(Items from a dataset)
<<<<
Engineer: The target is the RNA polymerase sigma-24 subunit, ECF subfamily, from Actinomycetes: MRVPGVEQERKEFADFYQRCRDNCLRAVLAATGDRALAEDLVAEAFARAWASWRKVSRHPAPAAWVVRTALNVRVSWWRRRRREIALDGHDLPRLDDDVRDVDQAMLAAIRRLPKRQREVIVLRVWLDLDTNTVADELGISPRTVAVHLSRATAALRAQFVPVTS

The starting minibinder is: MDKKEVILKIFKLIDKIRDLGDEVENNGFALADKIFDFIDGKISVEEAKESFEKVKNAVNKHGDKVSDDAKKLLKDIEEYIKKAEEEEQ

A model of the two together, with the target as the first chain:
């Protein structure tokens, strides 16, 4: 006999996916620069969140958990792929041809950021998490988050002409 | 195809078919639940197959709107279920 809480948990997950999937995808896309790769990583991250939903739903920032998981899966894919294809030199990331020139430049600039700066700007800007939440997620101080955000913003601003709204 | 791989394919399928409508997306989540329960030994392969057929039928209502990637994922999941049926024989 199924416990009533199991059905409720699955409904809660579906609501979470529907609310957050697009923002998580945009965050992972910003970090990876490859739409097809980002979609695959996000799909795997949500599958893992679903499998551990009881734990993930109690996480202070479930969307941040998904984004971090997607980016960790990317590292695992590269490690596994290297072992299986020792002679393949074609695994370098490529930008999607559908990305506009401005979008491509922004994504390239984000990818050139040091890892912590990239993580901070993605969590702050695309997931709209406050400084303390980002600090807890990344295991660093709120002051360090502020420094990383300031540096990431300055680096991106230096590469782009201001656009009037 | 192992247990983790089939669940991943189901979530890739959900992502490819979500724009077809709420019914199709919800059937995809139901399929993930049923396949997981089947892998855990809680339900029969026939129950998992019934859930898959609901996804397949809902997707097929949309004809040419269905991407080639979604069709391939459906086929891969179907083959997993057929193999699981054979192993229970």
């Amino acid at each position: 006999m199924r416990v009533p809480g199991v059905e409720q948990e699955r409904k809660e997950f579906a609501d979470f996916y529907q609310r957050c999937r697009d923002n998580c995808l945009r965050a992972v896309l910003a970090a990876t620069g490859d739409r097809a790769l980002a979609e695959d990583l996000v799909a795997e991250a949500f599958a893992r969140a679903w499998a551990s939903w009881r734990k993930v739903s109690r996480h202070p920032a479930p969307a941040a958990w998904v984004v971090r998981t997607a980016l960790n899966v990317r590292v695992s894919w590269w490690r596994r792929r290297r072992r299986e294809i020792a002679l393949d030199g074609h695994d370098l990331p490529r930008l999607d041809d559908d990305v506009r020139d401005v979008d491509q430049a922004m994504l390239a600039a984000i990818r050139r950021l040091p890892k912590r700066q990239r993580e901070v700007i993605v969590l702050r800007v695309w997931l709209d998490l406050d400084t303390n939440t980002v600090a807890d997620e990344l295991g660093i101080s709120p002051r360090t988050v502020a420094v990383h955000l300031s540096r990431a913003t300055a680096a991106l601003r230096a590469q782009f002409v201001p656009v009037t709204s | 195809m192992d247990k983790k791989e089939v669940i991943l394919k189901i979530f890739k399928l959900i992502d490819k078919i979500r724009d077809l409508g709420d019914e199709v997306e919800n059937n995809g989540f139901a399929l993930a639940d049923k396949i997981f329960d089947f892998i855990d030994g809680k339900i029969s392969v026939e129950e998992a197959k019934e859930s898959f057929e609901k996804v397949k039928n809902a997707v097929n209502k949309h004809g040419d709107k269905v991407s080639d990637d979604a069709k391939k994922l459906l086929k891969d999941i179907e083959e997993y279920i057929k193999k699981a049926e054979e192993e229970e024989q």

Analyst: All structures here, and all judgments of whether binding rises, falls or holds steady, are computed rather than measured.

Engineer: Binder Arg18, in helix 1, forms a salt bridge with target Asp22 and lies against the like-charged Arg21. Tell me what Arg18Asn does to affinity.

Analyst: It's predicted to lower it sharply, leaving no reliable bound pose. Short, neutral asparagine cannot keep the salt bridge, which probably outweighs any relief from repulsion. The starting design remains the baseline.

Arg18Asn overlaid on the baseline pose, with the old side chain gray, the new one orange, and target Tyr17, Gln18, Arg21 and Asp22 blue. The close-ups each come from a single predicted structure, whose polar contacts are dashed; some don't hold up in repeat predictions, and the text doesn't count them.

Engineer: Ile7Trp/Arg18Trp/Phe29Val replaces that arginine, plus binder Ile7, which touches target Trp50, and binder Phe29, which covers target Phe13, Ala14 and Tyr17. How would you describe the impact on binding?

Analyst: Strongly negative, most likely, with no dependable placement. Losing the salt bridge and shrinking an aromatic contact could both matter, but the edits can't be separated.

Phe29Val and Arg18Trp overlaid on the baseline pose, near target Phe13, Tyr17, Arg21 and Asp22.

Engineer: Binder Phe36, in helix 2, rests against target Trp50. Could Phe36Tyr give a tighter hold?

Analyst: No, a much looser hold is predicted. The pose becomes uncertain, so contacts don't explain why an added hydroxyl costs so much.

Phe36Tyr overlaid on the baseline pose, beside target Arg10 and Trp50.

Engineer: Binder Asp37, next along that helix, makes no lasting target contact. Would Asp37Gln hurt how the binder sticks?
>>>>
Retype the records above, but only those lines that fall between the line containing "The starting minibinder" and the line containing "structure tokens, strides", with both of those lines included, exactly as written.

◆ **ANSWER BOX**:
The starting minibinder is: MDKKEVILKIFKLIDKIRDLGDEVENNGFALADKIFDFIDGKISVEEAKESFEKVKNAVNKHGDKVSDDAKKLLKDIEEYIKKAEEEEQ

A model of the two together, with the target as the first chain:
């Protein structure tokens, strides 16, 4: 006999996916620069969140958990792929041809950021998490988050002409 | 195809078919639940197959709107279920 809480948990997950999937995808896309790769990583991250939903739903920032998981899966894919294809030199990331020139430049600039700066700007800007939440997620101080955000913003601003709204 | 791989394919399928409508997306989540329960030994392969057929039928209502990637994922999941049926024989 199924416990009533199991059905409720699955409904809660579906609501979470529907609310957050697009923002998580945009965050992972910003970090990876490859739409097809980002979609695959996000799909795997949500599958893992679903499998551990009881734990993930109690996480202070479930969307941040998904984004971090997607980016960790990317590292695992590269490690596994290297072992299986020792002679393949074609695994370098490529930008999607559908990305506009401005979008491509922004994504390239984000990818050139040091890892912590990239993580901070993605969590702050695309997931709209406050400084303390980002600090807890990344295991660093709120002051360090502020420094990383300031540096990431300055680096991106230096590469782009201001656009009037 | 192992247990983790089939669940991943189901979530890739959900992502490819979500724009077809709420019914199709919800059937995809139901399929993930049923396949997981089947892998855990809680339900029969026939129950998992019934859930898959609901996804397949809902997707097929949309004809040419269905991407080639979604069709391939459906086929891969179907083959997993057929193999699981054979192993229970």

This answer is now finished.